Georgia is struggling with people who are able to get health insurance, but not access care; unfortunately, little is expected to get done in Washington, DC, with 2018 being an election year, according to Representative Doug Collins, R-Georgia.
Georgia is struggling with people who are able to get health insurance, but not access care; unfortunately, little is expected to get done in Washington, DC, with 2018 being an election year, according to Representative Doug Collins, R-Georgia.
Transcript
What changes do you foresee in how states will be administering Medicaid?
It was really the question of all last year. I think right now we’re sort of in a loggerhead in Congress: what do we do and how do we move forward? And I think when you look at it from the expansion perspective, you look at what traditional Medicaid is supposed to be about—that is the aged, blind, disabled, those kind of things—I think the discussion is, is this Medicaid expansion actually taking away from the ones who should actually be getting the help? So, I think those are the types of conversations we’ll continue to have, and we’ll see how that moves forward.
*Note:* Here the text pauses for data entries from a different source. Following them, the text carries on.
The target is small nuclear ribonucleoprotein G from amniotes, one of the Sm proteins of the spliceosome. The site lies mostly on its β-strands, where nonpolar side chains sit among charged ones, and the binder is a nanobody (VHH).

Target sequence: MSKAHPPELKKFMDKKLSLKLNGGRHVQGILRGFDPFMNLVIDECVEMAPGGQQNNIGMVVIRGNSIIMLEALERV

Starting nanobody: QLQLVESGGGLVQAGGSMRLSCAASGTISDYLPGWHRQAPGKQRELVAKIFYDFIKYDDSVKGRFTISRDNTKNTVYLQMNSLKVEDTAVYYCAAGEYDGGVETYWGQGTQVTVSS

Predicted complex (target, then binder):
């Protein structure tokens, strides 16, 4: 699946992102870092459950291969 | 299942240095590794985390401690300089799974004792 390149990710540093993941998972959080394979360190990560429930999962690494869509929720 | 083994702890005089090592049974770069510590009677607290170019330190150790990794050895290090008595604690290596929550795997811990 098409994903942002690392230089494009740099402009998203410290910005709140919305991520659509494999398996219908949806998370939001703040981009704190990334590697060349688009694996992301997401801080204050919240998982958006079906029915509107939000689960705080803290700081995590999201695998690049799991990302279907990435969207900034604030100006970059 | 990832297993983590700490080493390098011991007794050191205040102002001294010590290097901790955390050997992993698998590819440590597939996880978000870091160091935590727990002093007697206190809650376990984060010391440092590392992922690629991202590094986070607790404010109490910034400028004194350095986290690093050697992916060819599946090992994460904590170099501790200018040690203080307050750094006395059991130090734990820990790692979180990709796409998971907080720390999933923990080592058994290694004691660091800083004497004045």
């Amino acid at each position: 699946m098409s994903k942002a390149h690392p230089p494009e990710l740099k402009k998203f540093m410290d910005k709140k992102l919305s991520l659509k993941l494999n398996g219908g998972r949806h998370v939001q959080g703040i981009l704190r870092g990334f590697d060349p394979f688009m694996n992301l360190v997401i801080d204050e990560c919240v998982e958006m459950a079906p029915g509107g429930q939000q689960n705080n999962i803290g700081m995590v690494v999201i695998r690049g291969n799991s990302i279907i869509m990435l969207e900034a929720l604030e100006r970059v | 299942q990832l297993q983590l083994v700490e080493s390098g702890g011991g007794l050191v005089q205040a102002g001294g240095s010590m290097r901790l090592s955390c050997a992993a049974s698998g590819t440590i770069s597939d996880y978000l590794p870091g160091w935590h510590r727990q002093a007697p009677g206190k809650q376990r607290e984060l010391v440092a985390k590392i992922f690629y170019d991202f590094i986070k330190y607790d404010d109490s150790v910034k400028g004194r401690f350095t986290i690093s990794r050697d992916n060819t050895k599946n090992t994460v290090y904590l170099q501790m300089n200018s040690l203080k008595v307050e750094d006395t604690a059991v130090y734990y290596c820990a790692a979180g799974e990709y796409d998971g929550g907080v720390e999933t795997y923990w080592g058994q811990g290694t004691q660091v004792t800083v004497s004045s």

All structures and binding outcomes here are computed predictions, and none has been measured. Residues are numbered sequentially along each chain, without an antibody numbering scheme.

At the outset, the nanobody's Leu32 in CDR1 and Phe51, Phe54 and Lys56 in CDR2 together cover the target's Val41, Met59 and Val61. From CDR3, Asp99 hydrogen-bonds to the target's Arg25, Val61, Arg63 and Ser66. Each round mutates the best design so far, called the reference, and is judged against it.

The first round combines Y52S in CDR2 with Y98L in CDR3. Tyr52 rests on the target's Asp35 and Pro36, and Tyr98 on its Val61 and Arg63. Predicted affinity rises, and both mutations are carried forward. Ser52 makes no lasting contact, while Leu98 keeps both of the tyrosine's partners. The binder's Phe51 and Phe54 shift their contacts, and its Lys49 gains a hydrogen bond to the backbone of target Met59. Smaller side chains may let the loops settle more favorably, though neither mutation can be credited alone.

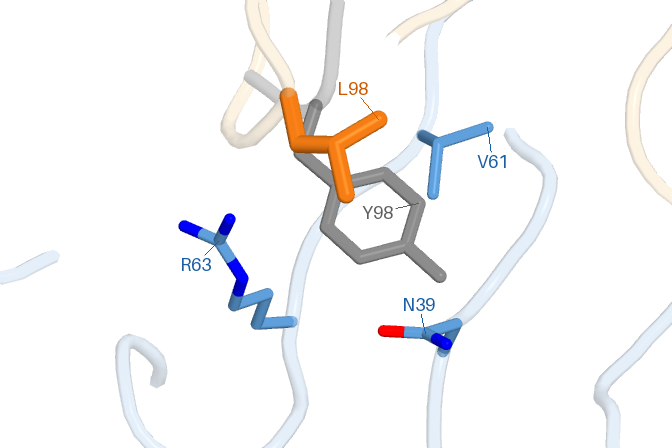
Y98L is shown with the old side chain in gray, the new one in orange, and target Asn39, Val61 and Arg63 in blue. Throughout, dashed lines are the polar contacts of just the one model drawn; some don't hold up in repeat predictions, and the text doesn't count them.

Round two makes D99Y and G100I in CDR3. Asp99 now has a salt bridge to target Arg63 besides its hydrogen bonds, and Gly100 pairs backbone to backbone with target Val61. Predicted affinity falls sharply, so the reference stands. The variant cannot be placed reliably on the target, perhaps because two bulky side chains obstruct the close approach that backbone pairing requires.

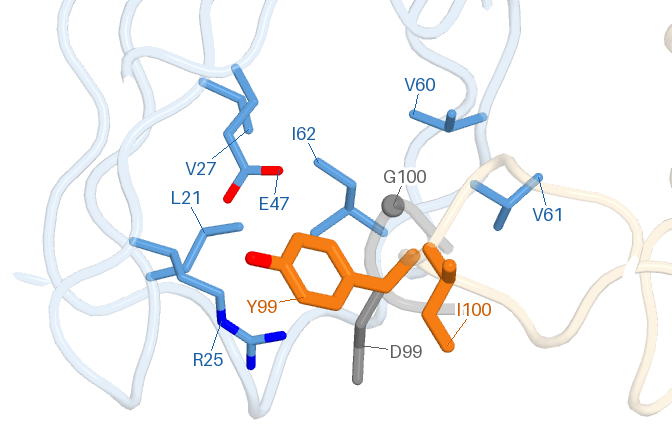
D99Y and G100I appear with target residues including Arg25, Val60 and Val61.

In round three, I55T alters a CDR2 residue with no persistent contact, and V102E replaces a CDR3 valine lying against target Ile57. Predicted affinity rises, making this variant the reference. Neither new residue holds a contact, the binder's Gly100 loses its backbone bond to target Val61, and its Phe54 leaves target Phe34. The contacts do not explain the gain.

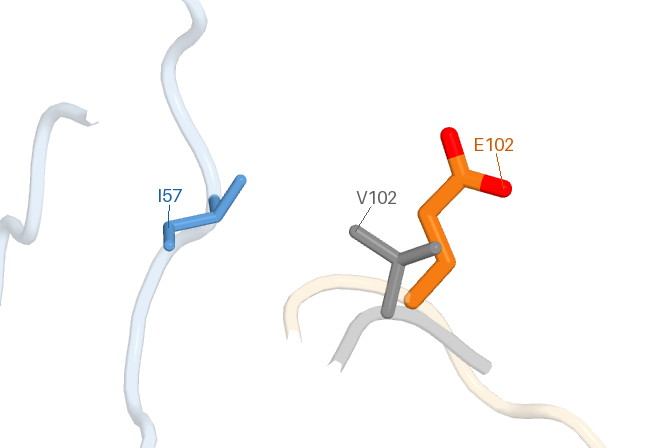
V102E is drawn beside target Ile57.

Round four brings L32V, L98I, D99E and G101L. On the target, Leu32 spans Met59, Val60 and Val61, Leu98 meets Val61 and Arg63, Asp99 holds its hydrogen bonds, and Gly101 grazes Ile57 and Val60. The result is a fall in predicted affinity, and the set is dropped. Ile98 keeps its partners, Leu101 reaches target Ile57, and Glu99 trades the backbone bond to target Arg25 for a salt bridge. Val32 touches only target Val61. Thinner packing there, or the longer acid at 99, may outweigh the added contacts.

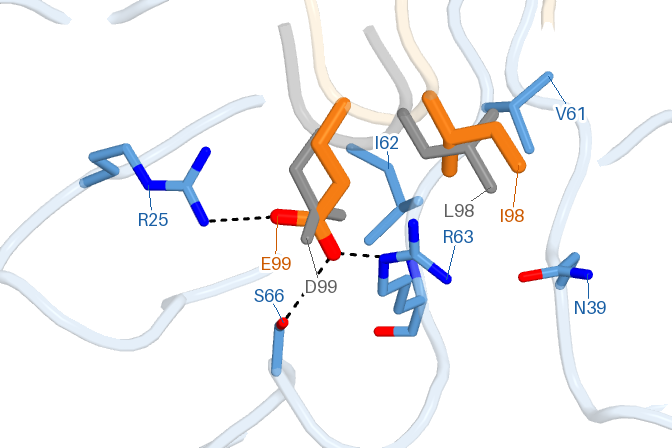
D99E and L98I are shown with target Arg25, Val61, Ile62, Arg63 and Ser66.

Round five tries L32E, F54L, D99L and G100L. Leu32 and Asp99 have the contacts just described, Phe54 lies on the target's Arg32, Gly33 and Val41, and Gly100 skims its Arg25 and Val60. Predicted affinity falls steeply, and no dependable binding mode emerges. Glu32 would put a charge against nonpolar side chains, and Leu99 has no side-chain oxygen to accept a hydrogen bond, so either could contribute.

Right now, it’s going to be a little bit more difficult with an election year. There’s a lot of things going on, a lot of moving parts. Last year’s failure [to repeal the Affordable Care Act] though actually was a failure for the American people in healthcare. Because we have a system that is broken, and we have a system that is not working. And even for those who are able to get some of this, they’re not able to access healthcare. They have insurance maybe, but not healthcare.
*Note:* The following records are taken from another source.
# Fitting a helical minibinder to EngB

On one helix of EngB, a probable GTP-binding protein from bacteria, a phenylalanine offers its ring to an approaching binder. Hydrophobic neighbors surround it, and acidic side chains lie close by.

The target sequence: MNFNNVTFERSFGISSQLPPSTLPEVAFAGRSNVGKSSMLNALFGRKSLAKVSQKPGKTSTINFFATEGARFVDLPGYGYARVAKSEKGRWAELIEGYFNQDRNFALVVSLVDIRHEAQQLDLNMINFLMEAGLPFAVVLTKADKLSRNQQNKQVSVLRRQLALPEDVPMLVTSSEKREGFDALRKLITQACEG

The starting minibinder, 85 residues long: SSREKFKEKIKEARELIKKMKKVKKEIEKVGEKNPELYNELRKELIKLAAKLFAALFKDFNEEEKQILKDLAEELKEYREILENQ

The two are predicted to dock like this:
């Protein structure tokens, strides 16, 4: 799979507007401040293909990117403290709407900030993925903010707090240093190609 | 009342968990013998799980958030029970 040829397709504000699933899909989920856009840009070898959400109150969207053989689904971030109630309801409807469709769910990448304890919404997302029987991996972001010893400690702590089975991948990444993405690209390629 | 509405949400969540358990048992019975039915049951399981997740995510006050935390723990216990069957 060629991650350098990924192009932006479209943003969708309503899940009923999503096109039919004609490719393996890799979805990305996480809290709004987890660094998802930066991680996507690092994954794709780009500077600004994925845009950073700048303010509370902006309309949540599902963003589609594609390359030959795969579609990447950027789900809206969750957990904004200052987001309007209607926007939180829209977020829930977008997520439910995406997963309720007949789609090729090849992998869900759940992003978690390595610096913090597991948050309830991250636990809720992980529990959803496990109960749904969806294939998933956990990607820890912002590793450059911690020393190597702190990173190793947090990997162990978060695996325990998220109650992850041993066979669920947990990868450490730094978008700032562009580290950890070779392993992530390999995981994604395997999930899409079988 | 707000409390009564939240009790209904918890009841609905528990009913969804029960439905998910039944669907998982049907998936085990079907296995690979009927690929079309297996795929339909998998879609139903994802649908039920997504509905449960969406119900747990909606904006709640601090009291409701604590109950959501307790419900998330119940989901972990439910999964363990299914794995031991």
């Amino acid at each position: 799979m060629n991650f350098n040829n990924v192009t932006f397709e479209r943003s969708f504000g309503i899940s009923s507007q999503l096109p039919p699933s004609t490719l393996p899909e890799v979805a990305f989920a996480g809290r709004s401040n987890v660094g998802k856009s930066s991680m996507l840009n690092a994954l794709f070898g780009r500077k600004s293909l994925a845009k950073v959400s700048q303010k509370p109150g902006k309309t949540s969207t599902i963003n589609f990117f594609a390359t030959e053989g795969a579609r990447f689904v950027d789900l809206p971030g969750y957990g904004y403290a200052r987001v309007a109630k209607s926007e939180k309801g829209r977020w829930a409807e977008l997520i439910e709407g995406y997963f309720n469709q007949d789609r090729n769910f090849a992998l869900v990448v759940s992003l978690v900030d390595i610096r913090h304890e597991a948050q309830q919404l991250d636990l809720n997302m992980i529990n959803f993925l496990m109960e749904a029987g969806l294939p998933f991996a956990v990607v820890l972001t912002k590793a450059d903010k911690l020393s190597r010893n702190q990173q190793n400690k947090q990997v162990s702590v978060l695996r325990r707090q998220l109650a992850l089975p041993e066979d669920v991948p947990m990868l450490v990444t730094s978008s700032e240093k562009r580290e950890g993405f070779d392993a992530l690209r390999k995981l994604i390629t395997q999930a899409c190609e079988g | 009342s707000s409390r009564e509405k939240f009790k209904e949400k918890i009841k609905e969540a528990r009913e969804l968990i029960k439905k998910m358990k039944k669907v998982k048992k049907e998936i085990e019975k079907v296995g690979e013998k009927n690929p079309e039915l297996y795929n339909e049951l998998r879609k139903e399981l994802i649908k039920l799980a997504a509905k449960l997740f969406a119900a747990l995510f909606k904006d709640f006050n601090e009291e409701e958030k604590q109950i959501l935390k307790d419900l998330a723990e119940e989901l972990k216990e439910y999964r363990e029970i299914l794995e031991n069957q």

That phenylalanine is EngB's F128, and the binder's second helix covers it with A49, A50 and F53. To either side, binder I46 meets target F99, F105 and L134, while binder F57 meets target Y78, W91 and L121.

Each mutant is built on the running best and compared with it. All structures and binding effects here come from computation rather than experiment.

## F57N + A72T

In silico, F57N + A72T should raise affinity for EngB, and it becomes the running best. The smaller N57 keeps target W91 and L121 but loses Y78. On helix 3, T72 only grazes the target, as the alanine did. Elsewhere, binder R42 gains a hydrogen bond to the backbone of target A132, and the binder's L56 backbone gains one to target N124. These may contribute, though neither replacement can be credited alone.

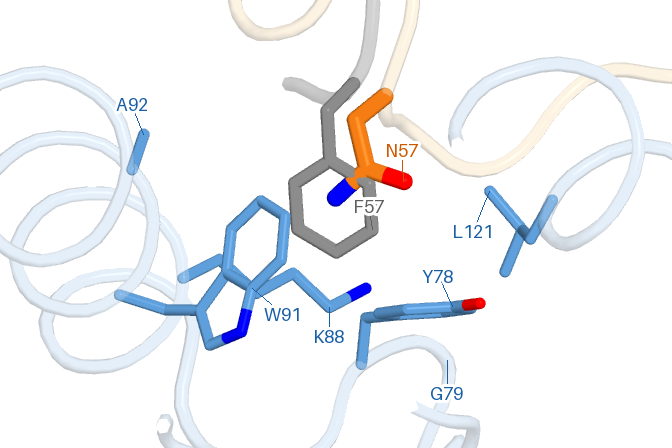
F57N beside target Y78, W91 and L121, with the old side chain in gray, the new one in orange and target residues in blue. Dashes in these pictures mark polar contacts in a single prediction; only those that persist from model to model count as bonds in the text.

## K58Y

How will recent policy changes from the Trump administration impact health insurance exchanges in Georgia?
We’re a federal exchange in Georgia. The problem I’ve seen with the federal exchange in Georgia is the lack of [payers]. We have, I think it’s now 5—4 depending on where you want to look—most of my state, 159 counties, most are only truly served by 1 healthcare [payer]. That one [payer] is really, with the costs, deductibles, co-pays, is keeping it out of the mainstream hands. And, also, we have a lot of facilities and providers just not taking that insurance.
At the end of the day, it’s sort of, unfortunately, a pipe dream. It’s like a mirage—they see the insurance and our families want to get it but at the same time they can’t access it, and at the end of the day it’s too much.
So, again, it goes back to that issue of, “Do we do health insurance? Or do we do healthcare?” I’m more for healthcare through a use of health insurance. And I think that’s just a different way to look at it.